ASSIGNED TASK. Range to copy from the entries below: the line containing "S38H next to target G90, I91, P92 and I119." through the line containing "E19I+R34K+S41T is predicted", inclusive. Retype only those lines, exactly, without any images.

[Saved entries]
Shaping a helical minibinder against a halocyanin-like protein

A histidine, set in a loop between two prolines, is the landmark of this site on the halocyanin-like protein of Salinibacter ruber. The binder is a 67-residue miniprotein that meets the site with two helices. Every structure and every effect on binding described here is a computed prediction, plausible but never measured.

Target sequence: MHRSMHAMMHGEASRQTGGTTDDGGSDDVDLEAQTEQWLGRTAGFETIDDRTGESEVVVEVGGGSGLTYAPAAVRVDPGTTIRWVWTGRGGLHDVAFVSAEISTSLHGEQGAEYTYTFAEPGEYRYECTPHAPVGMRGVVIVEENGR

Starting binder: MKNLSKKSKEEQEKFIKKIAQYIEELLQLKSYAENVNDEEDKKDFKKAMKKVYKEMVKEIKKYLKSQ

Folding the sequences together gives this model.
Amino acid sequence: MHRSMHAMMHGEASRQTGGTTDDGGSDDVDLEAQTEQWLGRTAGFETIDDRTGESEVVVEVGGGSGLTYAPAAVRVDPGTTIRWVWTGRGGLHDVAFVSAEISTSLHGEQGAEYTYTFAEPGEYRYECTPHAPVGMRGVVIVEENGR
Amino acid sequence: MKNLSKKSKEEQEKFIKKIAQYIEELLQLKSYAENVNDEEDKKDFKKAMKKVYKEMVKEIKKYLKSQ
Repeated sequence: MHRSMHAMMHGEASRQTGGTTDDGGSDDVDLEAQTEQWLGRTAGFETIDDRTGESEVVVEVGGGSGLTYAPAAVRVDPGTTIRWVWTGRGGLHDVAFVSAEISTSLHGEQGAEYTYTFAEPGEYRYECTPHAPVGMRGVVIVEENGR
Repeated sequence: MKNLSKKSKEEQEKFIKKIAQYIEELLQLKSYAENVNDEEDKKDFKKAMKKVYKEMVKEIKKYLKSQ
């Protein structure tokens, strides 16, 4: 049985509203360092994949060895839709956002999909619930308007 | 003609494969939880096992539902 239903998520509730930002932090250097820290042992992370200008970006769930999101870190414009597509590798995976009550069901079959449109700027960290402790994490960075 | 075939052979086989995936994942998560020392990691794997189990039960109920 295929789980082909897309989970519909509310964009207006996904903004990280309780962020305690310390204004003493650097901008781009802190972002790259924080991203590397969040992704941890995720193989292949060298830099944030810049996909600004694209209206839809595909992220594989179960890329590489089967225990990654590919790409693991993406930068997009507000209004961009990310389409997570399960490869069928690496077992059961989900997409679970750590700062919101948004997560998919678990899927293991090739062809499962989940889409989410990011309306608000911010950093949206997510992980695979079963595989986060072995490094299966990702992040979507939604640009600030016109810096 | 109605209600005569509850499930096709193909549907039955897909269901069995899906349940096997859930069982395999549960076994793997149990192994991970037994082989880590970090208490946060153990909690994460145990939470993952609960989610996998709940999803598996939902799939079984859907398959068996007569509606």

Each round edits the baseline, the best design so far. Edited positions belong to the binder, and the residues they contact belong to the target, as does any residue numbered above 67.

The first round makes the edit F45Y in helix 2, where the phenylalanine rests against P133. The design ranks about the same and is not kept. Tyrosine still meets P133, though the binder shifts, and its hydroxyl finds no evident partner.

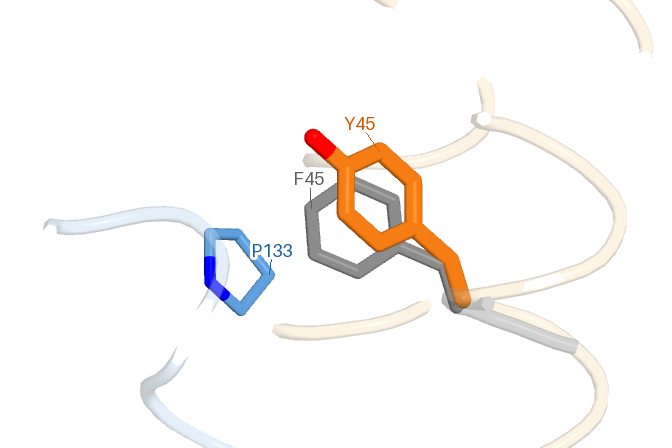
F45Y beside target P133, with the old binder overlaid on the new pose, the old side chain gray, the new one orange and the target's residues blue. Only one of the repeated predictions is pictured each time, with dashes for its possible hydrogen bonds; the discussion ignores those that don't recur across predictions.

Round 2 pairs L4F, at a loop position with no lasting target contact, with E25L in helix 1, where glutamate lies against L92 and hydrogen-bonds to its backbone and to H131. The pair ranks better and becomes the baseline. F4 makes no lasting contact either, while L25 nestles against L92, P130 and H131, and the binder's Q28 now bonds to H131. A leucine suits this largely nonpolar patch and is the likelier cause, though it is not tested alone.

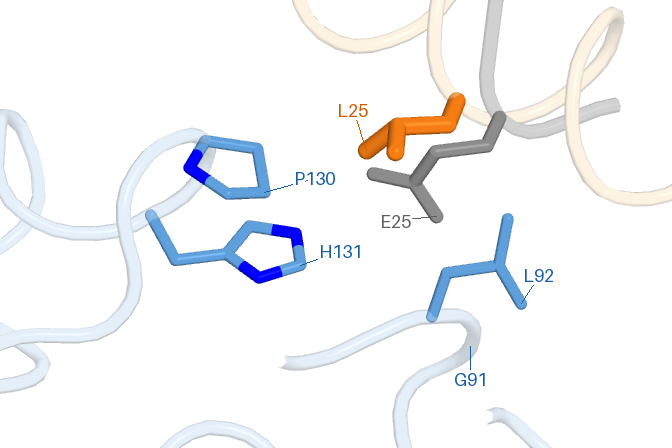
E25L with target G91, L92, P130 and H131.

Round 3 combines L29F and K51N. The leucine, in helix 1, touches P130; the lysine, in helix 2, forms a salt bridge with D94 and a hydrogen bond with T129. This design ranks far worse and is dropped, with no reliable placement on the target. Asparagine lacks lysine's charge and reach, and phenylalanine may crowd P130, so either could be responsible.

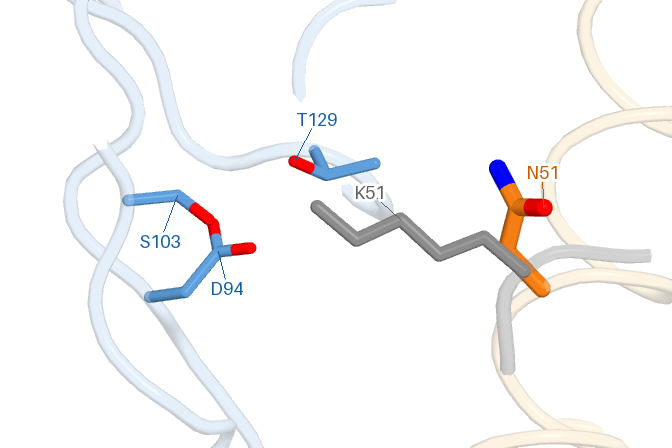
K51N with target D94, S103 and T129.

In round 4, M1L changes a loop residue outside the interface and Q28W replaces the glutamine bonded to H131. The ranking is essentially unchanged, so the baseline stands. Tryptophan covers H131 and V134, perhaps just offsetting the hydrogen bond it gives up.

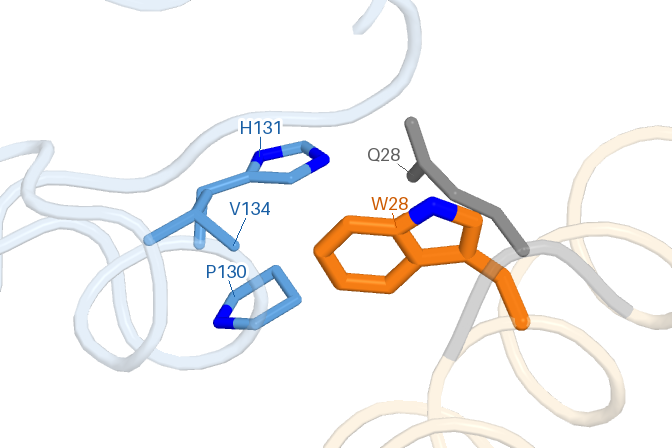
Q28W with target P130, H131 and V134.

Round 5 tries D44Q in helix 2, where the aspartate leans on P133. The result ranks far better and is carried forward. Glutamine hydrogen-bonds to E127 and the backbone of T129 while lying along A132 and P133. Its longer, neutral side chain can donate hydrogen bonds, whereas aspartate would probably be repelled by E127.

--

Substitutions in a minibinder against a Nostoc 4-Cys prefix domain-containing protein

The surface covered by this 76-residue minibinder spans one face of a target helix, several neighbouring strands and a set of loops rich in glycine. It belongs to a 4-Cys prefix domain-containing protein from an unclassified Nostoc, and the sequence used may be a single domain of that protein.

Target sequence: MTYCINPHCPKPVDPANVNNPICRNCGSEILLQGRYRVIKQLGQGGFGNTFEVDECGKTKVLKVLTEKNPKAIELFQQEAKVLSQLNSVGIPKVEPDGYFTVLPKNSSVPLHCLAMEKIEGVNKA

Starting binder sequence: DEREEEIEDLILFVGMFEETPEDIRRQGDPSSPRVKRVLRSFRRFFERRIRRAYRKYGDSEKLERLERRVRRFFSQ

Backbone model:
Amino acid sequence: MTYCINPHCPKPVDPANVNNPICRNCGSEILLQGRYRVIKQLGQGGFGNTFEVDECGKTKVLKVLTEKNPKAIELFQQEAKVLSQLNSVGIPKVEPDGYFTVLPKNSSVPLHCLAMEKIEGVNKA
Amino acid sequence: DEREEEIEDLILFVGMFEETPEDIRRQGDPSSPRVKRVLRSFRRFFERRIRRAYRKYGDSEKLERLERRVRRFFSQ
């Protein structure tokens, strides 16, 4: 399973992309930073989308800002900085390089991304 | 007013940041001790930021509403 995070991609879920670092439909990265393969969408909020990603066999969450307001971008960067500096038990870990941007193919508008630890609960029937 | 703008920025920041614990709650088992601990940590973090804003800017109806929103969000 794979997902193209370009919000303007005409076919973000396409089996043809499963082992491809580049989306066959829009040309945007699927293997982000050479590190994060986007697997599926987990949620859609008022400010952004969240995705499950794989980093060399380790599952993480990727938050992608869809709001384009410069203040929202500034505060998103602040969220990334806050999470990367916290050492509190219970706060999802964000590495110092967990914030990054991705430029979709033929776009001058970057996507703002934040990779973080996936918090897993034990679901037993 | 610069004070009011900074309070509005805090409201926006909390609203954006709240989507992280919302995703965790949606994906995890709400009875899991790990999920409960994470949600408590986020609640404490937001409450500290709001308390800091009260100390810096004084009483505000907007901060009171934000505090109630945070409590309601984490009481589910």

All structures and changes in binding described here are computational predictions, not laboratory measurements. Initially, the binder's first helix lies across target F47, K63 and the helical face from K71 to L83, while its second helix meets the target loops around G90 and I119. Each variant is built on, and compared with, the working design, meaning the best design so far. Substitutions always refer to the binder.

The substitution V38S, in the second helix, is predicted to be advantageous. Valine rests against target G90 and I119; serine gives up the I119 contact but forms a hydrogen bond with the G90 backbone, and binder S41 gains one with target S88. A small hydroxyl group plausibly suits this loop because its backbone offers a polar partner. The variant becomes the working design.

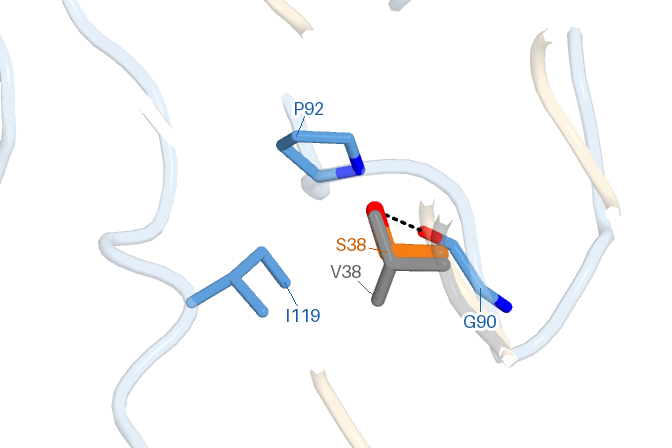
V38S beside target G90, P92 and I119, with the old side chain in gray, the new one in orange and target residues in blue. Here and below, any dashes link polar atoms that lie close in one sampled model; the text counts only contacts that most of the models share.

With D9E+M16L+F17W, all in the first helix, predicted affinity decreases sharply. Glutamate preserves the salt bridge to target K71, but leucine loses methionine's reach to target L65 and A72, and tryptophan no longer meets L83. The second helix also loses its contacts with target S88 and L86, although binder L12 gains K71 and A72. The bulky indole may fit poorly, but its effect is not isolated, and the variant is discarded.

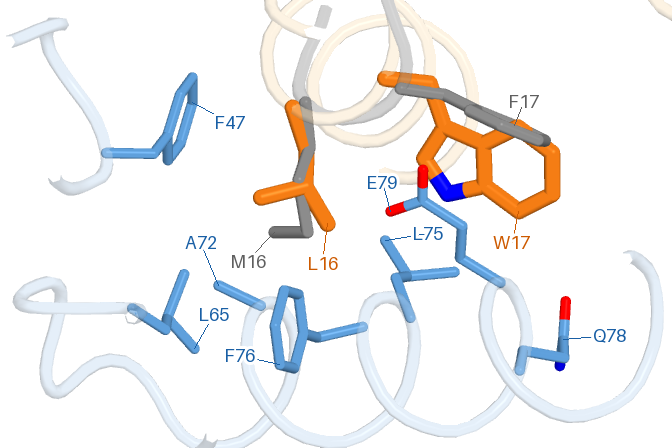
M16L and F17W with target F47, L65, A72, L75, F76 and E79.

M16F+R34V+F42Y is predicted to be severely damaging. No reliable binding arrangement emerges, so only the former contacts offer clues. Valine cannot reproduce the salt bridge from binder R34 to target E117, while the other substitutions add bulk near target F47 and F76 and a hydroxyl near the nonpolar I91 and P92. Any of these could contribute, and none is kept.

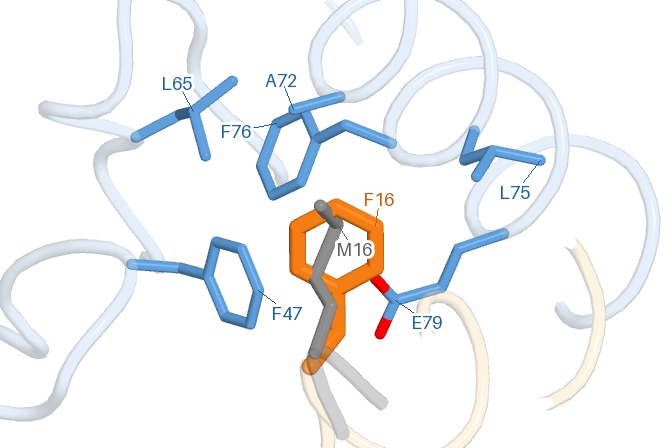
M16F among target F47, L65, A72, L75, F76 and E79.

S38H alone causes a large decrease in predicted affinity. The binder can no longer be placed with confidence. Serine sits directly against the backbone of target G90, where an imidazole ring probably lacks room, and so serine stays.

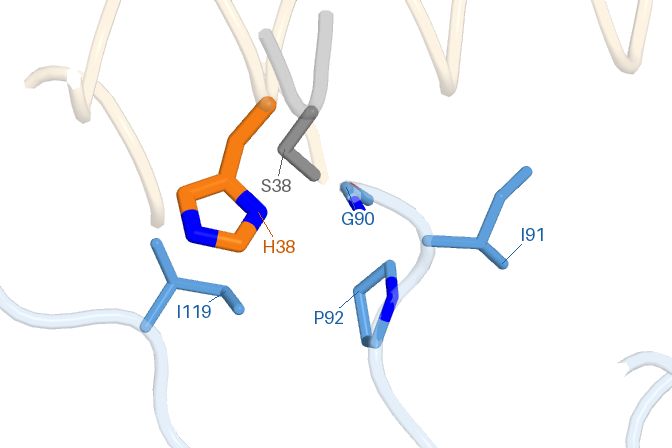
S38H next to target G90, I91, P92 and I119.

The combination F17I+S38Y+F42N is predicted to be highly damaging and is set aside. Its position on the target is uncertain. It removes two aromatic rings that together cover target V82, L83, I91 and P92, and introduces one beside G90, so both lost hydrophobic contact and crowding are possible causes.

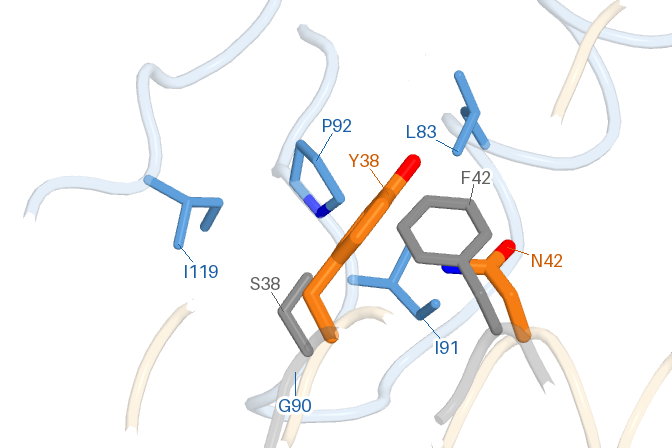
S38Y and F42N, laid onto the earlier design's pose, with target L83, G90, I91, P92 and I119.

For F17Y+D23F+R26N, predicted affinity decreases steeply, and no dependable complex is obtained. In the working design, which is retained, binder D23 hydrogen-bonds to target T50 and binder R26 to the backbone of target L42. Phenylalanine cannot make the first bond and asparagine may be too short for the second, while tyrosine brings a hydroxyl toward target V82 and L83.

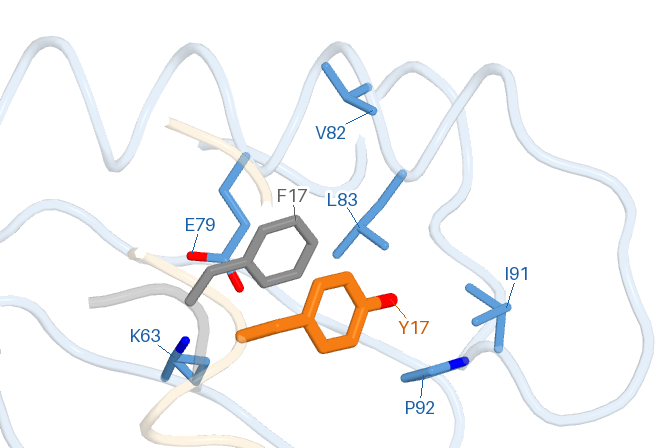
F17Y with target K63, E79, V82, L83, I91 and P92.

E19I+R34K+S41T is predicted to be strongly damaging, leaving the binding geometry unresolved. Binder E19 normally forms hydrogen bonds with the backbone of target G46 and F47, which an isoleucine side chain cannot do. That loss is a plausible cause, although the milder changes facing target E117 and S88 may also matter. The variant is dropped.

WRITTEN ANSWER.
S38H next to target G90, I91, P92 and I119.

The combination F17I+S38Y+F42N is predicted to be highly damaging and is set aside. Its position on the target is uncertain. It removes two aromatic rings that together cover target V82, L83, I91 and P92, and introduces one beside G90, so both lost hydrophobic contact and crowding are possible causes.

S38Y and F42N, laid onto the earlier design's pose, with target L83, G90, I91, P92 and I119.

For F17Y+D23F+R26N, predicted affinity decreases steeply, and no dependable complex is obtained. In the working design, which is retained, binder D23 hydrogen-bonds to target T50 and binder R26 to the backbone of target L42. Phenylalanine cannot make the first bond and asparagine may be too short for the second, while tyrosine brings a hydroxyl toward target V82 and L83.

F17Y with target K63, E79, V82, L83, I91 and P92.

E19I+R34K+S41T is predicted to be strongly damaging, leaving the binding geometry unresolved. Binder E19 normally forms hydrogen bonds with the backbone of target G46 and F47, which an isoleucine side chain cannot do. That loss is a plausible cause, although the milder changes facing target E117 and S88 may also matter. The variant is dropped.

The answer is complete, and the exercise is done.